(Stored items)
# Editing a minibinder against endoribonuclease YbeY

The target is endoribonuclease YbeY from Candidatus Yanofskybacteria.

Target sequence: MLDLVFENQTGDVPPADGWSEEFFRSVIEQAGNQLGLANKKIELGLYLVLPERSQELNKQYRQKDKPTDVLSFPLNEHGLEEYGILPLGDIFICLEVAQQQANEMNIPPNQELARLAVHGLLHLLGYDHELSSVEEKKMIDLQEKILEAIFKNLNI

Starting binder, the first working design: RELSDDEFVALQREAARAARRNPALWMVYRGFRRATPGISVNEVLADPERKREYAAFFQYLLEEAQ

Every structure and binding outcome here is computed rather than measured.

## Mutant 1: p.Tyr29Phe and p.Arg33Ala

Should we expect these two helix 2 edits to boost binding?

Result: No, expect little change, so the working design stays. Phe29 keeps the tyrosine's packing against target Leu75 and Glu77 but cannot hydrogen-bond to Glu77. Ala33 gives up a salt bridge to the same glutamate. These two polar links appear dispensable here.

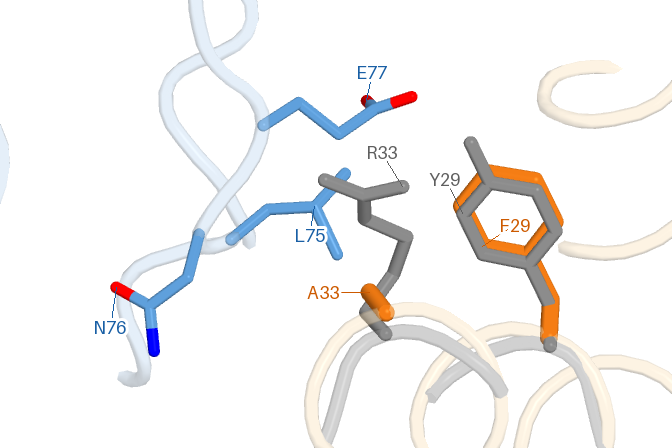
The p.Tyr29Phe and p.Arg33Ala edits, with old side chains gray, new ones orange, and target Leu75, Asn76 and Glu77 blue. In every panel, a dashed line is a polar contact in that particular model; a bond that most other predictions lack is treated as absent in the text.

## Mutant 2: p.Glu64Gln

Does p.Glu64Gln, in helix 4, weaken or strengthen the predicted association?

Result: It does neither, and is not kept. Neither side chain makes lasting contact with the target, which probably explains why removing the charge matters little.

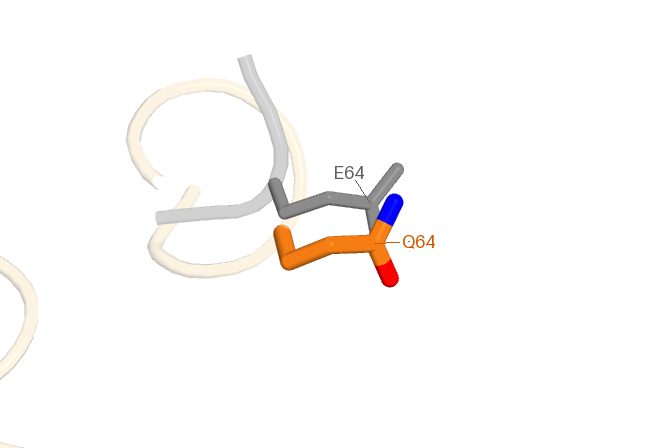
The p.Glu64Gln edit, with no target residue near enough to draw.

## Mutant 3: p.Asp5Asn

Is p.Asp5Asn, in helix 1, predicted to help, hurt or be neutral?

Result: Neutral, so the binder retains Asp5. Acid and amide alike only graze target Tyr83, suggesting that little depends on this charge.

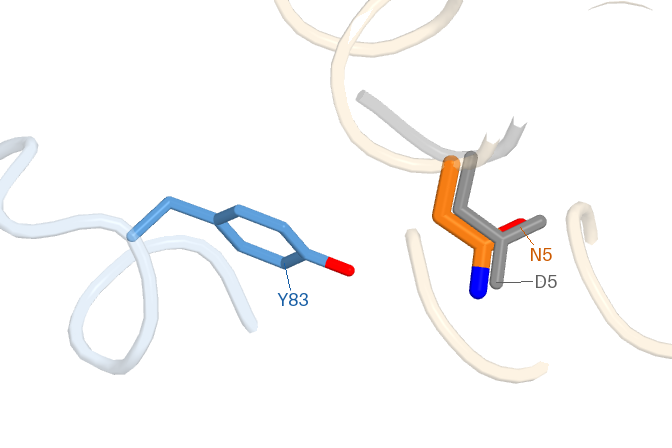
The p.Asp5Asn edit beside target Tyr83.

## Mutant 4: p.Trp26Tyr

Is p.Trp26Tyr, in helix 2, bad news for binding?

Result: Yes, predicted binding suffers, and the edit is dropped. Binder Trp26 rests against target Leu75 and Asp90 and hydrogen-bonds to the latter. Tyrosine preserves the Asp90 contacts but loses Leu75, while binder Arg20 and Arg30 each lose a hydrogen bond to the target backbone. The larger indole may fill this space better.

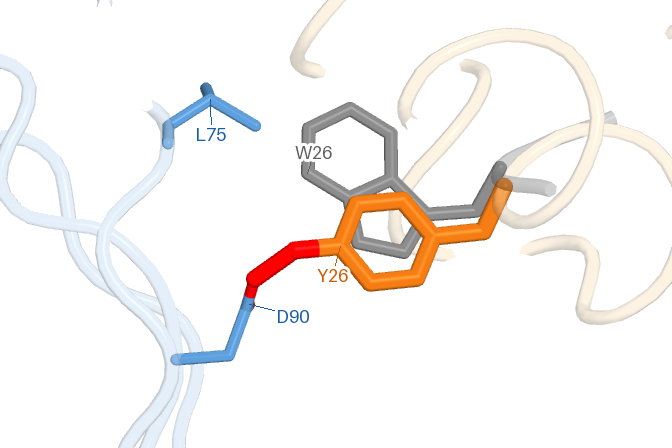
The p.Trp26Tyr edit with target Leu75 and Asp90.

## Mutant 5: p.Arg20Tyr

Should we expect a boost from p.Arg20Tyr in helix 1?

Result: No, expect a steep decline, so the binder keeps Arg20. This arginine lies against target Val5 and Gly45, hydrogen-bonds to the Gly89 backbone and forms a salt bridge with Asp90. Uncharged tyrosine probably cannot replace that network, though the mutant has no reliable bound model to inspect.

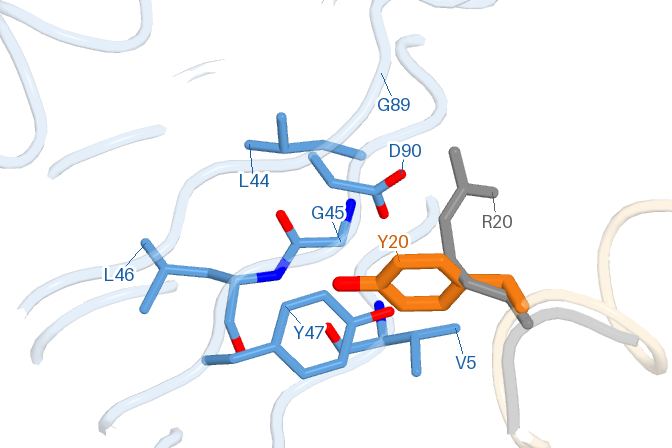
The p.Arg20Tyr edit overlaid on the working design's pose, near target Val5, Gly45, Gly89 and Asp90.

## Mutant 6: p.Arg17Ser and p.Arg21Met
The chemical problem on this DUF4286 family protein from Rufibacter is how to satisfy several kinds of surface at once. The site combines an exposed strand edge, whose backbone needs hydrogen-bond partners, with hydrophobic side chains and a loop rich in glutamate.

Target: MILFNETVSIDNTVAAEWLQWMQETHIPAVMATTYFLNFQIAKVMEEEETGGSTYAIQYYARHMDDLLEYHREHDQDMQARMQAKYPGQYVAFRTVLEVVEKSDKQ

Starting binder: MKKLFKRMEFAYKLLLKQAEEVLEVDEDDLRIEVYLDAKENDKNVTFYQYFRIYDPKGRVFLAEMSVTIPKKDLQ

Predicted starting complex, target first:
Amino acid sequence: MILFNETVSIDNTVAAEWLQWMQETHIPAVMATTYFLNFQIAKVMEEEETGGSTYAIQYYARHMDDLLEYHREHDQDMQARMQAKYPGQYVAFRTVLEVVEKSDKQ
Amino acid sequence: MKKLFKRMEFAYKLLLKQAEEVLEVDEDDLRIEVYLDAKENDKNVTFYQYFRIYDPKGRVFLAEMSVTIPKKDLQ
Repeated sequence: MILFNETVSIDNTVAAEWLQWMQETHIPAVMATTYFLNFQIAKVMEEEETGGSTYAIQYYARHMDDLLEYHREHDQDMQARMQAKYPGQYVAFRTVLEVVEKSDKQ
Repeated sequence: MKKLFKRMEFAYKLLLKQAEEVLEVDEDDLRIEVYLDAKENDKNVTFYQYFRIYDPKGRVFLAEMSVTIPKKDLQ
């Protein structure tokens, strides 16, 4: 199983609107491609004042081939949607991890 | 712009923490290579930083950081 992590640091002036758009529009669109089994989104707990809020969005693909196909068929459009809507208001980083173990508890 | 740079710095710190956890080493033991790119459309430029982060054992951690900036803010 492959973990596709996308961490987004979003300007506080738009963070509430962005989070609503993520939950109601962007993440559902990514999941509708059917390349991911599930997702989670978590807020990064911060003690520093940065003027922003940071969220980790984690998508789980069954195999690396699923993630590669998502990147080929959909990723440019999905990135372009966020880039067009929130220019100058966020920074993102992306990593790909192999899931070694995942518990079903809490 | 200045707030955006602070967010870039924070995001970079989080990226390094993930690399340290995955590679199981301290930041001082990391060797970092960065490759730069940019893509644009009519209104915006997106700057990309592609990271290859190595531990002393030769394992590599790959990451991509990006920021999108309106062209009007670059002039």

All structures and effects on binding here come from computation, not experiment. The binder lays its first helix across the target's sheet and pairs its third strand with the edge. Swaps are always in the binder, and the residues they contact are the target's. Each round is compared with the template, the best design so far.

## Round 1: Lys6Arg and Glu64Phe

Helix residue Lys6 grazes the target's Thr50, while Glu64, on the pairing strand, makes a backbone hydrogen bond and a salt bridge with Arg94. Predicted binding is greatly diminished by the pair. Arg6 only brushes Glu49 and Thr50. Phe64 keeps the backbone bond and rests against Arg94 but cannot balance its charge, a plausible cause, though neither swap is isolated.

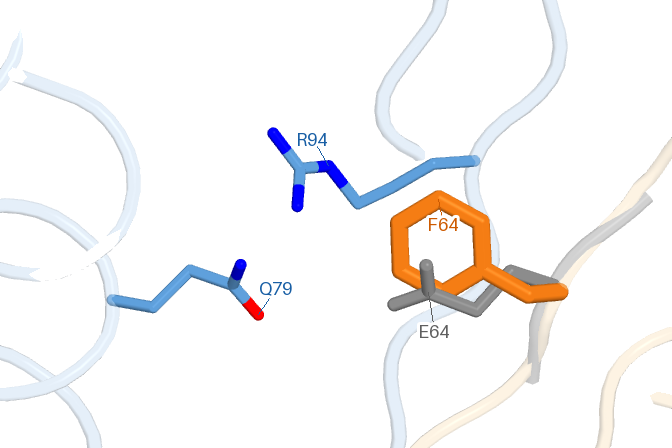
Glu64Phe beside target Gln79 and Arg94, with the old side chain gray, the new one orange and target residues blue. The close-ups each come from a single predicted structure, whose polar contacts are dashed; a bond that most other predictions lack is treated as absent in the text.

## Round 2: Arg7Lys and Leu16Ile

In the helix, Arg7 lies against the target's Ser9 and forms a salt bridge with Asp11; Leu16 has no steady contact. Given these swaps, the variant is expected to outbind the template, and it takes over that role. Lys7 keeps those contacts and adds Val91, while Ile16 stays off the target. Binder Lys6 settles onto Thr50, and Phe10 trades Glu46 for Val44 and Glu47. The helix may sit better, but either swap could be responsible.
---
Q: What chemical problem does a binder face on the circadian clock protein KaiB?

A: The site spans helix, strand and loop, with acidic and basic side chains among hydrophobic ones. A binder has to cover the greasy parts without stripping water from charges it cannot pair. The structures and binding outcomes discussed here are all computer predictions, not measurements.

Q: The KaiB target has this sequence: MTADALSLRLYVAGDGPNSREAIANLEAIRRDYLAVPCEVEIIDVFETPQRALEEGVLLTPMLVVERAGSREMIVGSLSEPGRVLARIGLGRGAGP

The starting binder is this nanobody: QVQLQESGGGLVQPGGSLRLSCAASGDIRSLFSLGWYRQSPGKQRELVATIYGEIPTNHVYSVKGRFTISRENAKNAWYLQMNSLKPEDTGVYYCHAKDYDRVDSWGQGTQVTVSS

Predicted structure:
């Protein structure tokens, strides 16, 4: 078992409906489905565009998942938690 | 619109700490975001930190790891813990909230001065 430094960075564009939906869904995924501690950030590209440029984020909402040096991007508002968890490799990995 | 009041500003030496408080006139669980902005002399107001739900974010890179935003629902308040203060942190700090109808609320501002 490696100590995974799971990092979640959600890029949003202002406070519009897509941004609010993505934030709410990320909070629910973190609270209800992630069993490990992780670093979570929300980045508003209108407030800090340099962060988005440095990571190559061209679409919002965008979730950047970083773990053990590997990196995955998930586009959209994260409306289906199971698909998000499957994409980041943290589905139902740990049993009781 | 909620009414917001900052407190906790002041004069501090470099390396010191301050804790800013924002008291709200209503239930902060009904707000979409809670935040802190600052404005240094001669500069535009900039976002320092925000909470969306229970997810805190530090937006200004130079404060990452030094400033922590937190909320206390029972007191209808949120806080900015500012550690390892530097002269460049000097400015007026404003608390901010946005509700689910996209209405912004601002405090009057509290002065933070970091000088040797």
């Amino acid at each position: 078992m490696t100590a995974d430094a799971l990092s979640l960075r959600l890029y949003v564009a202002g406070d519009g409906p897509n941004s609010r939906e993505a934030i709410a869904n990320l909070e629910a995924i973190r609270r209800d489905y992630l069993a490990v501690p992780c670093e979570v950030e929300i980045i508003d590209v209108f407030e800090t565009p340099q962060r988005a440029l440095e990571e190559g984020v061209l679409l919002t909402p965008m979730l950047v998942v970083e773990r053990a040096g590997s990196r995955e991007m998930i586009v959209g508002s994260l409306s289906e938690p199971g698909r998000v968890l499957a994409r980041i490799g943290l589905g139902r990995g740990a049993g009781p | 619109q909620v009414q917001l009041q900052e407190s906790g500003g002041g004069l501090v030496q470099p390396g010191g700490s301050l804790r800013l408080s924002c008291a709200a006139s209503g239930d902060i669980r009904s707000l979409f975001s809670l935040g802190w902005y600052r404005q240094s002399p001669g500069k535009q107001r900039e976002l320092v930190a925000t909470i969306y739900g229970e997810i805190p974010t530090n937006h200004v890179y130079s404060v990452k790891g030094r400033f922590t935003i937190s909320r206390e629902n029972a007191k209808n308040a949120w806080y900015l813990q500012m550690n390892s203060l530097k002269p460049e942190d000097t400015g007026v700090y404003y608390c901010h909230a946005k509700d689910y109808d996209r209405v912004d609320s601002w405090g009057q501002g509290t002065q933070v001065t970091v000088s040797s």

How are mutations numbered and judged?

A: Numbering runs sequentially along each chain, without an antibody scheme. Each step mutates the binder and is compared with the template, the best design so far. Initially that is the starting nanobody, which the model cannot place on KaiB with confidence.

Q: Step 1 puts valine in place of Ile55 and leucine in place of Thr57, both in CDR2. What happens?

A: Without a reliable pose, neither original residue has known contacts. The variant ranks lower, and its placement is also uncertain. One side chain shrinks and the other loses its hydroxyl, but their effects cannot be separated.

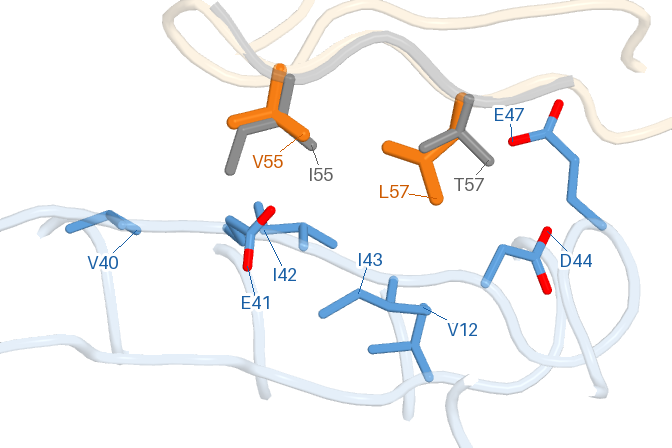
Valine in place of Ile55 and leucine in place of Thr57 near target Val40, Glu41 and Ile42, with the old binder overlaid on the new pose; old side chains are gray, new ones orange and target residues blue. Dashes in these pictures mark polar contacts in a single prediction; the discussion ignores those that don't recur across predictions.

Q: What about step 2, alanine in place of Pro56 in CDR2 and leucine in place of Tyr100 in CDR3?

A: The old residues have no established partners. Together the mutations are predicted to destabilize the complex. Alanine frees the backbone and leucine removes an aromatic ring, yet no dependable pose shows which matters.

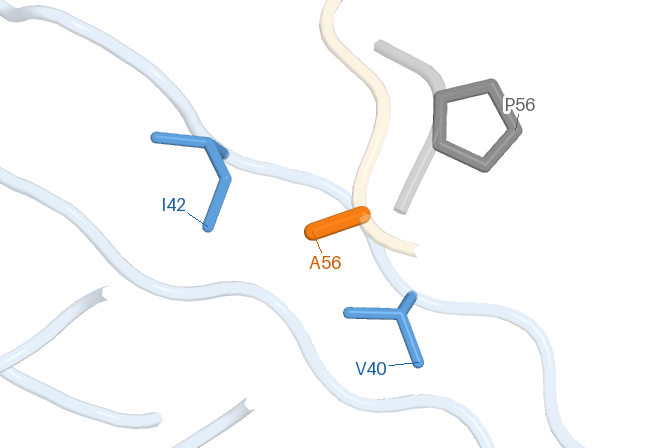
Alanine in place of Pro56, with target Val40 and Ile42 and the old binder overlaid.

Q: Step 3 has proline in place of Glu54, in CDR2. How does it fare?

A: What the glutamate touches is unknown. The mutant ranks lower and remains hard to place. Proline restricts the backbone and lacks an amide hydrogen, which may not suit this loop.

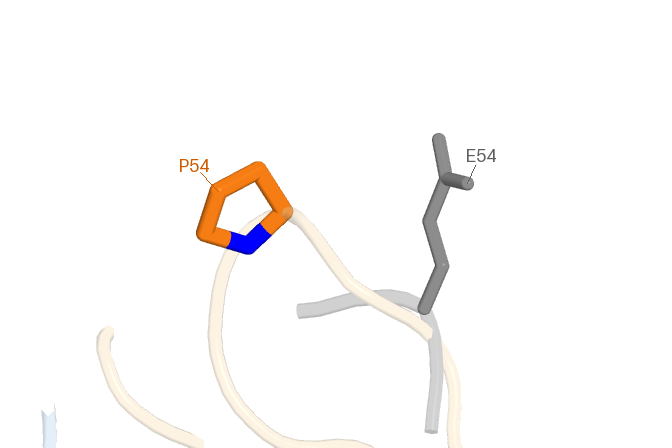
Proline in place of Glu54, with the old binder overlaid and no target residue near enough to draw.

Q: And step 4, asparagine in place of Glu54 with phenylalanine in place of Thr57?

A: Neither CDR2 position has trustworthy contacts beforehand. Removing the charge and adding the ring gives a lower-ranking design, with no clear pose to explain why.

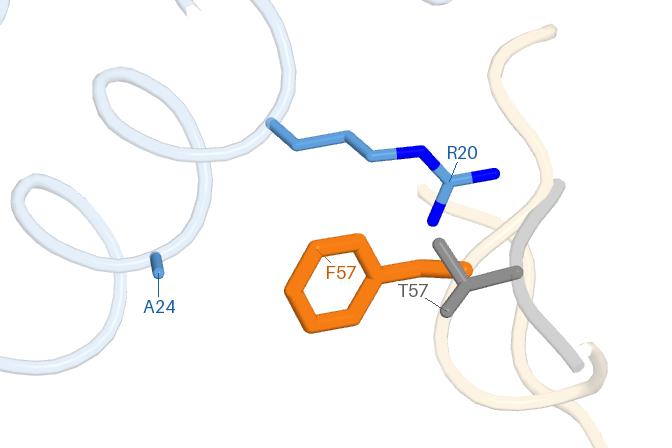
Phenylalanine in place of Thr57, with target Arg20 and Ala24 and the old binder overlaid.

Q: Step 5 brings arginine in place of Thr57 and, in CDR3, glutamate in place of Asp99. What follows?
--
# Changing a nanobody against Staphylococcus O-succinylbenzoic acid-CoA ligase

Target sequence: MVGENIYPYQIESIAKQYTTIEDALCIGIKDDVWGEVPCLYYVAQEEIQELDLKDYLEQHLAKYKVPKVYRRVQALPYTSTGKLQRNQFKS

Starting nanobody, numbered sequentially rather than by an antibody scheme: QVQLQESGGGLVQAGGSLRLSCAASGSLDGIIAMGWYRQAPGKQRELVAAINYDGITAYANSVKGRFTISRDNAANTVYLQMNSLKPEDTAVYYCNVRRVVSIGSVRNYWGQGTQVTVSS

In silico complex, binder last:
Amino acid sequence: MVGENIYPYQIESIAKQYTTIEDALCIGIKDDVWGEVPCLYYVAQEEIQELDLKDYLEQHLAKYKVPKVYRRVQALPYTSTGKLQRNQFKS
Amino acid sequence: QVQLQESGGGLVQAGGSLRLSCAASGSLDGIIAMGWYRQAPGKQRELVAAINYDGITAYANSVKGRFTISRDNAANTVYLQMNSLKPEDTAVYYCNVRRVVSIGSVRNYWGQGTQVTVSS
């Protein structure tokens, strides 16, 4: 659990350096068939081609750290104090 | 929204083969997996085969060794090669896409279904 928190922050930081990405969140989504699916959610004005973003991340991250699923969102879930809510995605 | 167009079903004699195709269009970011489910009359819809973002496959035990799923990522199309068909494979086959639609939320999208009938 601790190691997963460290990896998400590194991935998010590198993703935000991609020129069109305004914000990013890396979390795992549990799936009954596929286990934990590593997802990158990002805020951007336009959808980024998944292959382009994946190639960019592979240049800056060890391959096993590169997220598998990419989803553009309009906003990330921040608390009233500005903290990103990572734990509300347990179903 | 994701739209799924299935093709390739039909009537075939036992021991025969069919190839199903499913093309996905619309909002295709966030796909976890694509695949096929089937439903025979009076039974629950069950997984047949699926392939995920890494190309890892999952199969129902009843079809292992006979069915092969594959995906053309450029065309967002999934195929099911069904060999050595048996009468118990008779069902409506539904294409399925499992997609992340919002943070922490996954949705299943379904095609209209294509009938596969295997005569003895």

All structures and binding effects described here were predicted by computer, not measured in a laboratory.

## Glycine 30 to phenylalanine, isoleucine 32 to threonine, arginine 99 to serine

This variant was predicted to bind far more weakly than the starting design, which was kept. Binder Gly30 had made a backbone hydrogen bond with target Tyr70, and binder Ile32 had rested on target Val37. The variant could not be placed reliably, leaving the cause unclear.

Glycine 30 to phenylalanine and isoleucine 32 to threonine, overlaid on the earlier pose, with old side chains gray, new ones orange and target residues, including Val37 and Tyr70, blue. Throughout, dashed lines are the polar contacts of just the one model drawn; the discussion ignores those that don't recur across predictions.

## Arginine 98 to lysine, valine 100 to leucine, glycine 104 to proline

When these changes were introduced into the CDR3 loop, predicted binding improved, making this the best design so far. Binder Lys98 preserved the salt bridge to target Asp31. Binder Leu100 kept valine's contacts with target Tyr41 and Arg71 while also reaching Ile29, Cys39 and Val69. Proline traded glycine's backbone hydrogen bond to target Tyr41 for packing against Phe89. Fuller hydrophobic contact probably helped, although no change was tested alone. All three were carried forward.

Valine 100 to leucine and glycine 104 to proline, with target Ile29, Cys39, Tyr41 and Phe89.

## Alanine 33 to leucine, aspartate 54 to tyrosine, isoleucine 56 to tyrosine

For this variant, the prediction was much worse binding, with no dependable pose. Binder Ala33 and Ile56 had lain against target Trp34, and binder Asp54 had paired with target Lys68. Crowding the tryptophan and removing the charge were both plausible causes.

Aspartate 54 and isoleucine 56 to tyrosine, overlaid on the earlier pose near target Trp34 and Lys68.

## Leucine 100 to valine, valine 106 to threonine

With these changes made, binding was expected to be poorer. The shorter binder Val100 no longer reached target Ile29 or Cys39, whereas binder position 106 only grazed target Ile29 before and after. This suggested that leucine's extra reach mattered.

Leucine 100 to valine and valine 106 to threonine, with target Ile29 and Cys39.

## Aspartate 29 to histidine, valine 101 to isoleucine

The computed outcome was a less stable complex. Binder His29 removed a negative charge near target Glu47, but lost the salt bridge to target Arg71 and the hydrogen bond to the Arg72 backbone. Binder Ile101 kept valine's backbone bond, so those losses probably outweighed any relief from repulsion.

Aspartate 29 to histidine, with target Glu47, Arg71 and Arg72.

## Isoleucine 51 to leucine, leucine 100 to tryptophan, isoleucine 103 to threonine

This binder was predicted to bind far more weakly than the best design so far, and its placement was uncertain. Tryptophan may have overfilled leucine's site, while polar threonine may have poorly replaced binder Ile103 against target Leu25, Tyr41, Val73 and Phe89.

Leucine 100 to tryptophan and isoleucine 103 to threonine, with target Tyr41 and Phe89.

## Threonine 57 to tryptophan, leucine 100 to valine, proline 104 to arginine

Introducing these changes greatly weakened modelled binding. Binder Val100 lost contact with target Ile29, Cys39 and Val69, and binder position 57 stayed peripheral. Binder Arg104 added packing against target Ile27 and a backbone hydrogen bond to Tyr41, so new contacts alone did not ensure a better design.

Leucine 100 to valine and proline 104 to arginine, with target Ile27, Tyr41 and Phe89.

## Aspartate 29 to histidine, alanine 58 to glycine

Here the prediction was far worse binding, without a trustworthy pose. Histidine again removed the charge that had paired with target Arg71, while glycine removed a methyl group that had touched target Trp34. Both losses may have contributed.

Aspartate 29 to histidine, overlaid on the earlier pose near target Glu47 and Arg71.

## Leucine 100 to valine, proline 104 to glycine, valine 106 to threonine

◆ **Task instructions**
An exact copy of the lines above, from the one containing "## Leucine 100 to valine, valine" through the one containing "## Aspartate 29 to histidine, valine", is the whole of the answer.

◆ **Solution to this exercise**
## Leucine 100 to valine, valine 106 to threonine

With these changes made, binding was expected to be poorer. The shorter binder Val100 no longer reached target Ile29 or Cys39, whereas binder position 106 only grazed target Ile29 before and after. This suggested that leucine's extra reach mattered.

Leucine 100 to valine and valine 106 to threonine, with target Ile29 and Cys39.

## Aspartate 29 to histidine, valine 101 to isoleucine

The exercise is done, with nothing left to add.